The methods Paleobiologists use to determine what an animal ate include an examination of the fossil teeth and jaws, they study the bits of fossilized dung, fossilized stomach contents (when present), and study what food sources were available at the time.
-What the Teeth Show
Not only do teeth tell us a lot about what an animal ate, they are also one of the things we tend to find a lot of. In some cases the only evidence of a certain dinosaur are some fossilized teeth. Teeth are harder than bone, so they fossilize easier.
As you might expect meat eaters have sharp teeth for tearing into the flesh. Their teeth were serrated. Plant eaters required teeth that could strip plant matter, chew, or grind it. One of the dinosaurs with the most teeth were the Duck-billed dinosaurs, who were plant eaters. There are other shapes of teeth too, and each determines what an animal was able to eat. From finds of teeth, we have learned that some dinosaurs ate meat, others ate plants.
-What the Jaws Show
A meat eater would need a strong jaw, not only to kill its prey, but to tear off chunks of meat. The strength of the jaws of a meat eater are typically enough to break bones. Scientists can determine how muscles were attached to bone, this gives an indication of how strong the jaw would have been. A jaw that chewed in a side to side motion, would belong to a plant eater who needed this action to break down plant matter. The jaws indicate to us that again, some dinosaurs ate meat, others ate plants.
-Fossilized Stomach Contents
These are extremely rare, but can show what an animal ate in the last few hours prior to its own death. In one case a dinosaur was found with early mammalian bones in its stomach, in another a dinosaurs stomach was found to hold partially digested fish scales.
Fossils can tell us what things that were alive at the time and might have been food sources. We know from fossils that there would have been leafy plants, some of which are alive today. These fossil plants include ferns, evergreen conifers, and members of the ginko family. Of course we also know what they did not eat in terms of vegetation. Dinosaurs did not eat grass, because we know grass evolved later, after dinosaurs were extinct.

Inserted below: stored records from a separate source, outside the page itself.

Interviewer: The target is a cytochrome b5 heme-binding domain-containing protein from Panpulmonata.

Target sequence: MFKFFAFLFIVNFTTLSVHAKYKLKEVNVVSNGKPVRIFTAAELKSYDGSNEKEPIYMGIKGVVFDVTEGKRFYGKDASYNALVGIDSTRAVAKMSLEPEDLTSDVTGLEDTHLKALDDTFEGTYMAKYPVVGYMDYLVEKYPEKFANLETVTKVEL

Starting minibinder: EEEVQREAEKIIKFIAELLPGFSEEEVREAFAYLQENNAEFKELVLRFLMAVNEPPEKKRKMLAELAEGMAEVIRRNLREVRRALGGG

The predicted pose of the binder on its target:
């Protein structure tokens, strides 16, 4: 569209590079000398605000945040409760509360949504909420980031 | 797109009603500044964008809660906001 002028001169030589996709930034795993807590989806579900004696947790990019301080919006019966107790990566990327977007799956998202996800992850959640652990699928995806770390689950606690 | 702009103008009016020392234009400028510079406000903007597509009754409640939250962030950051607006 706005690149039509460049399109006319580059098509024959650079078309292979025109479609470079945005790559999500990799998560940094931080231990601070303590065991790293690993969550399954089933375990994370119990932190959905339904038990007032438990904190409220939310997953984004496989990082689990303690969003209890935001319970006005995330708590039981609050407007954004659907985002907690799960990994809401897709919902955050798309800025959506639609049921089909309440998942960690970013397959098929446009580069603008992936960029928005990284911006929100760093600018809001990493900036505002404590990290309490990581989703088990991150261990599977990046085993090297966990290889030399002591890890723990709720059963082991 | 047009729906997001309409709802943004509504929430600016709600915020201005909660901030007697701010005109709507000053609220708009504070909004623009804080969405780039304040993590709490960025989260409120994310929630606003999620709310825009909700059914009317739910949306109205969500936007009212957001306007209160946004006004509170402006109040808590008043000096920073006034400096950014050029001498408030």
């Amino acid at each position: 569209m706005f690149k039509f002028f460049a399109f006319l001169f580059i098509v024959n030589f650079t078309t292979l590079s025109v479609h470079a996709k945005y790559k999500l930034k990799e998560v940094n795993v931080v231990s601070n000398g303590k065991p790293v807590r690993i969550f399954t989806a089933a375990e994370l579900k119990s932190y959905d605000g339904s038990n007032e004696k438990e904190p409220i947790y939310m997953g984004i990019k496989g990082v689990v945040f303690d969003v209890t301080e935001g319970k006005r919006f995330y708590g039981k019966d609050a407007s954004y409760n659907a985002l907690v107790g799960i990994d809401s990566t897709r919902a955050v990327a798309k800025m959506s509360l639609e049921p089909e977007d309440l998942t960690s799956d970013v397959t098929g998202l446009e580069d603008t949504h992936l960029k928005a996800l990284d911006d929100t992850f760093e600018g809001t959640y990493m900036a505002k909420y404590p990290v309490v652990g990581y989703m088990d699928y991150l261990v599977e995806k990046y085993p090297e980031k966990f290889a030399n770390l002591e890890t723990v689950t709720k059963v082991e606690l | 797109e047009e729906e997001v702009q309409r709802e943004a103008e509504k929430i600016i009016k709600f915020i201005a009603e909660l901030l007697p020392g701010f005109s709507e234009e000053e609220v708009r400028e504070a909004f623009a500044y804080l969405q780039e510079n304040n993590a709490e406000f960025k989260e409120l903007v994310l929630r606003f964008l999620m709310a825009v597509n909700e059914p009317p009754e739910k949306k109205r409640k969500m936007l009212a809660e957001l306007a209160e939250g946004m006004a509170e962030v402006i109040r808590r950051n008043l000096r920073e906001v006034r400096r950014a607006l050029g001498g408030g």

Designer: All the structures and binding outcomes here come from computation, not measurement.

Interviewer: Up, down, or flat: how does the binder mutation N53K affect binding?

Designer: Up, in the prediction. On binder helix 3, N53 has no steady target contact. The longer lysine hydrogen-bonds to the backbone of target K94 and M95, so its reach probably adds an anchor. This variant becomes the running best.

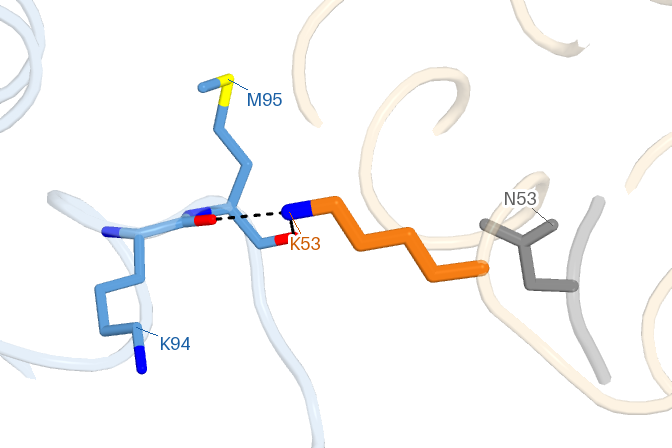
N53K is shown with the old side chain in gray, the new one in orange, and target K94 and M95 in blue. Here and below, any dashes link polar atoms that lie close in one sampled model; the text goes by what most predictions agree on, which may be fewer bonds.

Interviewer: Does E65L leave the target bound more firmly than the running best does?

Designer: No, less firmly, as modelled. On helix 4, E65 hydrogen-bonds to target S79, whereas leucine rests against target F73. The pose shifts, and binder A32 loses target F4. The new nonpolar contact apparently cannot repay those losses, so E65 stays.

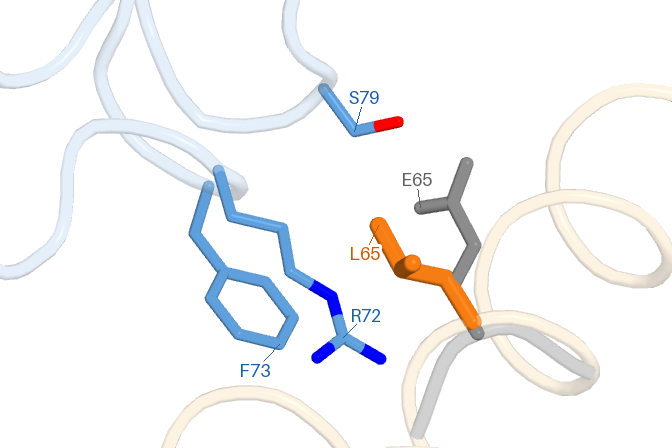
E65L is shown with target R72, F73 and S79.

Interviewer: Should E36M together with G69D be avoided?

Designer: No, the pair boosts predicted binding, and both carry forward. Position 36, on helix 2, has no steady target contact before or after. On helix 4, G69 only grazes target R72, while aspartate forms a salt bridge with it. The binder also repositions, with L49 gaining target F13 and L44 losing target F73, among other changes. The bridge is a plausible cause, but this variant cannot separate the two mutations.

Fossilized Bones have been found showing teeth marks on them. Fields were bones were strewn and broken, also indicated predation, as opposed to cases where animals died intact.
Correctly this is called “Coprolite”, and is fossilized dinosaur poop. The problem with analyzing it, is that paleobiologists cannot really be sure what dinosaur it came from. As such they often show what was eaten, rather than by whom it was eaten. Fragments of bones, such things as egg shells, and plant matter have been found in coprolites.
We have found that some dinosaurs ate rocks, much like some birds do today. The rocks were not eaten as food, but were used in the stomach to grind up bits of food, mostly plants. These rocks have been found, and are smooth from the wear while in the stomach of the ancient beast.
-Observing Modern Animals
We know that animals eat what is easiest for them, a predator will find it easier to eat already killed, or scavenged meat. Plant eaters typically prefer fresh shoots and young saplings. We also know that plant eaters will eat insects simply by chance rather than choice.
-Just what did they Eat?
Most dinosaurs were strictly either carnivores, or herbivores, only a few species ate both types of food.
Some dinosaurs ate their own kind.
Most plant eating dinosaurs swallowed stones to help with digestion.
There were about eight times as many plant eaters as there were meat eaters, and about twice as many species of plant eaters as there were meat eaters.
We know some dinosaurs ate other animals that were alive during various time periods, such as turtles, and other prehistoric beasts no longer alive today.
We know some ate eggs or insects, although not always intentionally.
We also know that we still have a lot to learn about how dinosaurs lived, how they made kills, and what they ate.